Payment gateway companies settle payments with banks every day. A user should get his money back in the bank account within two business days.

If not, he should start following up proactively.

If the failure happens after the payment gateway receives the money, the funds should reach the wallet within two business days.

"The individual needs to contact the wallet company to help resolve the issue," says Velayudan.

Deepak Abbot, senior vice-president at Paytm, says delays are only experienced when a customer transfers money to a bank from the wallet.

"Delays are often due to queues at the bank level to process the refund.
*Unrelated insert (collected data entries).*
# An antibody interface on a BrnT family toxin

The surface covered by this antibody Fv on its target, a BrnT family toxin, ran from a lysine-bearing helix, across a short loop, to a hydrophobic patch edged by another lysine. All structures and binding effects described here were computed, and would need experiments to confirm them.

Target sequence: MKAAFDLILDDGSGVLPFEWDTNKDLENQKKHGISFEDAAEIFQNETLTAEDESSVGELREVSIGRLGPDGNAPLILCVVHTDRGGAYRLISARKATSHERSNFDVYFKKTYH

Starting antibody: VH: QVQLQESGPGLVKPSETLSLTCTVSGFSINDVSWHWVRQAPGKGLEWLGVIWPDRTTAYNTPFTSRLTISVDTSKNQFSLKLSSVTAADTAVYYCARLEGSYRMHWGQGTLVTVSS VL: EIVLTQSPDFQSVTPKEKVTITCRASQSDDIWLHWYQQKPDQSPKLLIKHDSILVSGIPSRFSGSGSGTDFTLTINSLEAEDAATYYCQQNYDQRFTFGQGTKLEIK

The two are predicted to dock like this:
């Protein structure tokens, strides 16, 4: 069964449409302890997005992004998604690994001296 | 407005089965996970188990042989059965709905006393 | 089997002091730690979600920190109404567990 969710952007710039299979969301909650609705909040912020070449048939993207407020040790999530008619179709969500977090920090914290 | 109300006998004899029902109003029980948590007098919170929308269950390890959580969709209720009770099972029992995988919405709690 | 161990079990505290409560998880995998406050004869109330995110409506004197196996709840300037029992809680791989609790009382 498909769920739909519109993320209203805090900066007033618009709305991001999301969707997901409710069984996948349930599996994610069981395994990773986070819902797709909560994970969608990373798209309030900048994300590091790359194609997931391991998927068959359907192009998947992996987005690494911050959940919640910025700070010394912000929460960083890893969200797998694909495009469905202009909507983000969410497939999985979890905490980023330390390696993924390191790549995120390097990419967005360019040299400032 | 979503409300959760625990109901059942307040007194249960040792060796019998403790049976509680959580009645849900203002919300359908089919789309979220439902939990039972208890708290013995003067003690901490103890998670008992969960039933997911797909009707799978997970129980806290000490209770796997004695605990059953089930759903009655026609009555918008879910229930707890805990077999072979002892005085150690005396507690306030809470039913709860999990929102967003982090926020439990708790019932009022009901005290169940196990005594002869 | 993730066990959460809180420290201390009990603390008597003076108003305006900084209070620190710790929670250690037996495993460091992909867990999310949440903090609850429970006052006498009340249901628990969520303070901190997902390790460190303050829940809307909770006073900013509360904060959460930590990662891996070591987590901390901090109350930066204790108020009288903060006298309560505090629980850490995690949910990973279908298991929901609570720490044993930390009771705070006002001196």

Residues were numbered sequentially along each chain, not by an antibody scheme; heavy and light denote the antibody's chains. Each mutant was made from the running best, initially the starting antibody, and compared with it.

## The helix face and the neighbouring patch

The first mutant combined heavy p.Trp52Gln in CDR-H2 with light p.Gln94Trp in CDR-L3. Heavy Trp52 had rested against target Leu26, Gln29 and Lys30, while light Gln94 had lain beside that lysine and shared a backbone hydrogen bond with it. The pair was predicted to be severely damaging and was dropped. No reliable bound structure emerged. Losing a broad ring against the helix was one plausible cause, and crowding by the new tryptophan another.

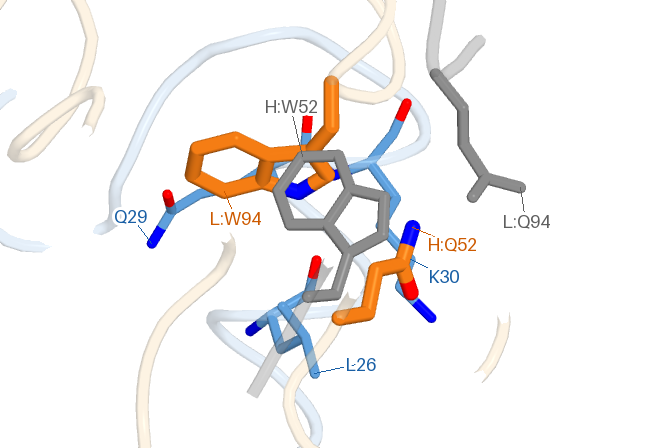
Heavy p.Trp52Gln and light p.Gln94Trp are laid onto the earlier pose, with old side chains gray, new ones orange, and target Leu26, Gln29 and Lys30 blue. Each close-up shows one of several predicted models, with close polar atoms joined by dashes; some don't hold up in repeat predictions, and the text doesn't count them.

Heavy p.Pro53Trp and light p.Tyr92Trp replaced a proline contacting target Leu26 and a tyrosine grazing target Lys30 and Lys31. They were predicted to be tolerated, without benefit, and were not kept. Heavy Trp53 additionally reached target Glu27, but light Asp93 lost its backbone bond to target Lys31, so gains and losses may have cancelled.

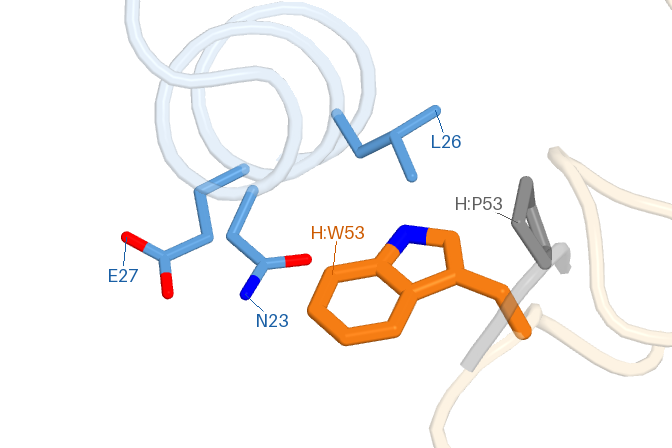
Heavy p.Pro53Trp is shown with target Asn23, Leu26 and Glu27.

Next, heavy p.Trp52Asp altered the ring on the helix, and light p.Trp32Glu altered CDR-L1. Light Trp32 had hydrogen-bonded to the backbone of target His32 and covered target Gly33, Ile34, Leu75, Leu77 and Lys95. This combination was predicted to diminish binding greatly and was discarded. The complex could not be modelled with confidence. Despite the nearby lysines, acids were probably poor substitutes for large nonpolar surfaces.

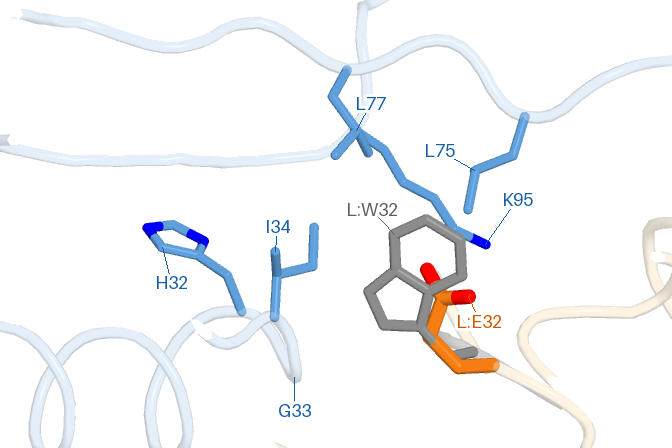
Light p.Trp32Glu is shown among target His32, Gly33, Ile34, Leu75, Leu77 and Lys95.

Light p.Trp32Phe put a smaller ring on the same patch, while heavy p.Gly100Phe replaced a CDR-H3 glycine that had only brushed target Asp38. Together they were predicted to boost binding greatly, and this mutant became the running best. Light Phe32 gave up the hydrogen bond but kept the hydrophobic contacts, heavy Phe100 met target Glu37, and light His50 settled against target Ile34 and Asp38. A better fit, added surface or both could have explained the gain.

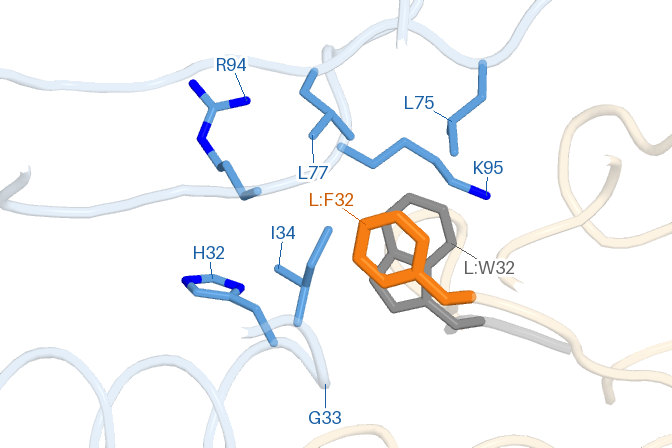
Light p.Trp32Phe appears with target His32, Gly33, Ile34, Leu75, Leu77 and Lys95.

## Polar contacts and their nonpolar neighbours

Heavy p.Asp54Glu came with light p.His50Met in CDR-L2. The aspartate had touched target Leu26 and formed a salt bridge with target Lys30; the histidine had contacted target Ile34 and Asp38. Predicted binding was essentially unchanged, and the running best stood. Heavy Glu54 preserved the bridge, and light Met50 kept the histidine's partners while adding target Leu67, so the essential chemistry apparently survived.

We immediately issue a reference number to the customer, which can be quoted to the bank for faster redressal," says Abbot.

"Paytm has no control over a bank's processes. We can only guide the customers who reaout to us," adds Abbot.

Transfers via cards

The process is similar to transfers done using net banking.

But it can take as many as seven business days for the money to reach back to the user's bank account or card.

It depends on the process an individual's bank follows.

Some banks have a central pool, from which the money is transferred to the customer's account.

Some also have individual pool accounts for each branch.

In such cases, it can take longer for a person to get his money back if transactions fail.

Failure at merchant

If you pay a merchant using a wallet and the transaction is not completed, as with Kohli, the funds should be back in your wallet immediately.

A merchant only accepts payment from a wallet if it is on the same platform.

As there are no other parties involved, it should take a few seconds for the transaction to reverse.

An individual should seek the help of her/his wallet the next day in such transaction failures.

This is also applicable when you have done a booking for a bus, train or flight using a wallet, but later cancel the tickets.

Once the merchant issues a refund, it should not take more than a few minutes to reflect in the individual's wallet.

"In the digital space," says Gupta of MobiKwik, "a person needs to be cognisant and watchful, as it is a relatively new way of payments. The systems and processes of digital payments players are evolving."